At typical shop rates — which vary considerably by region and shop type — labor for mirror replacement generally runs $50 to $150, though it can be higher at dealerships or in high cost-of-living areas.
5. Calibration Requirements
This is where costs can jump unexpectedly. Some blind spot monitoring systems and camera-based mirror setups require electronic calibration after replacement. This may need to be done by a dealer or a shop with the right diagnostic equipment. Calibration can add $50 to $200 or more to the total, depending on the system.
If your vehicle has ADAS (advanced driver assistance systems) tied to the mirror — lane departure warning, cross-traffic alert, or blind spot monitoring — ask upfront whether calibration is included in the estimate.
DIY vs. Shop Repair
Mirror glass replacement is one of the more approachable DIY repairs for drivers comfortable with basic tasks. Most mirror glass clips or tabs into place, and guides specific to your vehicle's make and model are widely available.
Full assembly replacement is also DIY-friendly on simpler vehicles — often just a few bolts and a wiring connector. On vehicles with complex electronics, the wiring and calibration steps may require professional tools.

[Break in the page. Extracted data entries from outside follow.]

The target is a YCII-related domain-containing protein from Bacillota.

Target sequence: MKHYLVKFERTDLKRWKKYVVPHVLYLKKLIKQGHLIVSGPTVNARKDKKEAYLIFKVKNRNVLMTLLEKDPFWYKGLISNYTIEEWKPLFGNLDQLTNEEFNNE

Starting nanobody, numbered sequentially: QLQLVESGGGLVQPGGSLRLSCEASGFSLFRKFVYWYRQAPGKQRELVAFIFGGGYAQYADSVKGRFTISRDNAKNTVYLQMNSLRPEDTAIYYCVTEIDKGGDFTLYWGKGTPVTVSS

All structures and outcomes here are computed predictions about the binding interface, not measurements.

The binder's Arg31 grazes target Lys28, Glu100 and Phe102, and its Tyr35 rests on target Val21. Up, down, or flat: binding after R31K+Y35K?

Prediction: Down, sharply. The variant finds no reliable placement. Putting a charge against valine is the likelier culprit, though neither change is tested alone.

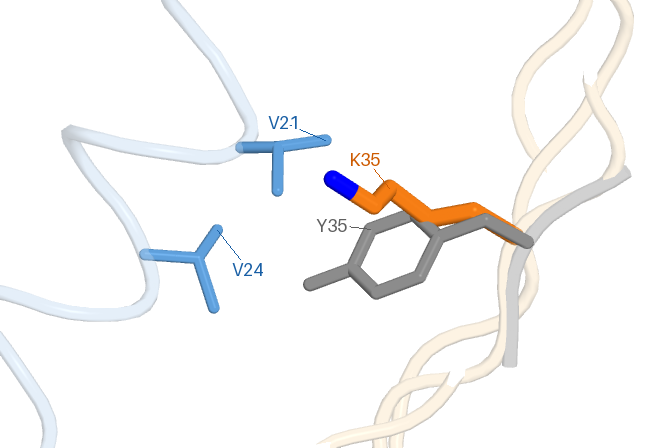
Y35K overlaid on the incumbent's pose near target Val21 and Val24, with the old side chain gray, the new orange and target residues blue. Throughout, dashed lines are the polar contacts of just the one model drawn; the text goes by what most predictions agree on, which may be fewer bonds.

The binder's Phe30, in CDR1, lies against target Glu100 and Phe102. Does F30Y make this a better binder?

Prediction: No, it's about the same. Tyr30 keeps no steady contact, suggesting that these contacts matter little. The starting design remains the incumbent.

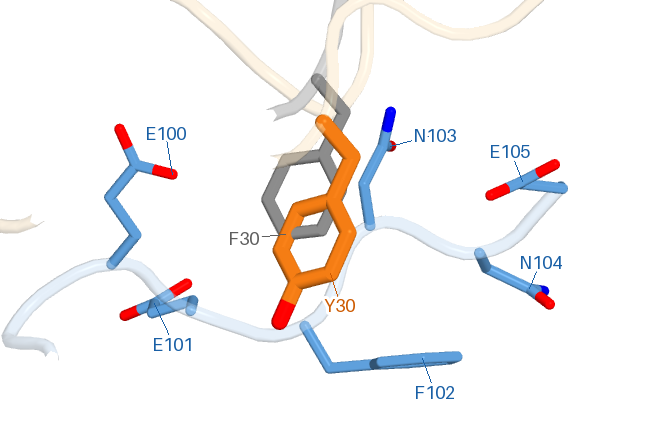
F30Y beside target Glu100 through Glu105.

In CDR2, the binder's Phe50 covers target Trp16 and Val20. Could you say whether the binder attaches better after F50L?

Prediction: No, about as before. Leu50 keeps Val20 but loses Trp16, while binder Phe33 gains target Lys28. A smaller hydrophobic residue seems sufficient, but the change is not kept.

What Your Specific Situation Determines 🚗
The total cost of your mirror repair comes down to the specifics: which mirror, how much damage, what components are in that mirror on your exact vehicle, whether OEM or aftermarket parts are acceptable, what shops near you charge for labor, and whether calibration is required.
A driver replacing shattered glass on a ten-year-old commuter sedan and a driver replacing a full assembly on a recent pickup with blind spot monitoring are solving completely different problems — at completely different price points.
The mirror on your door tells you what's behind you. The vehicle in your driveway, your zip code, and the extent of the damage tell you what this repair is actually going to cost.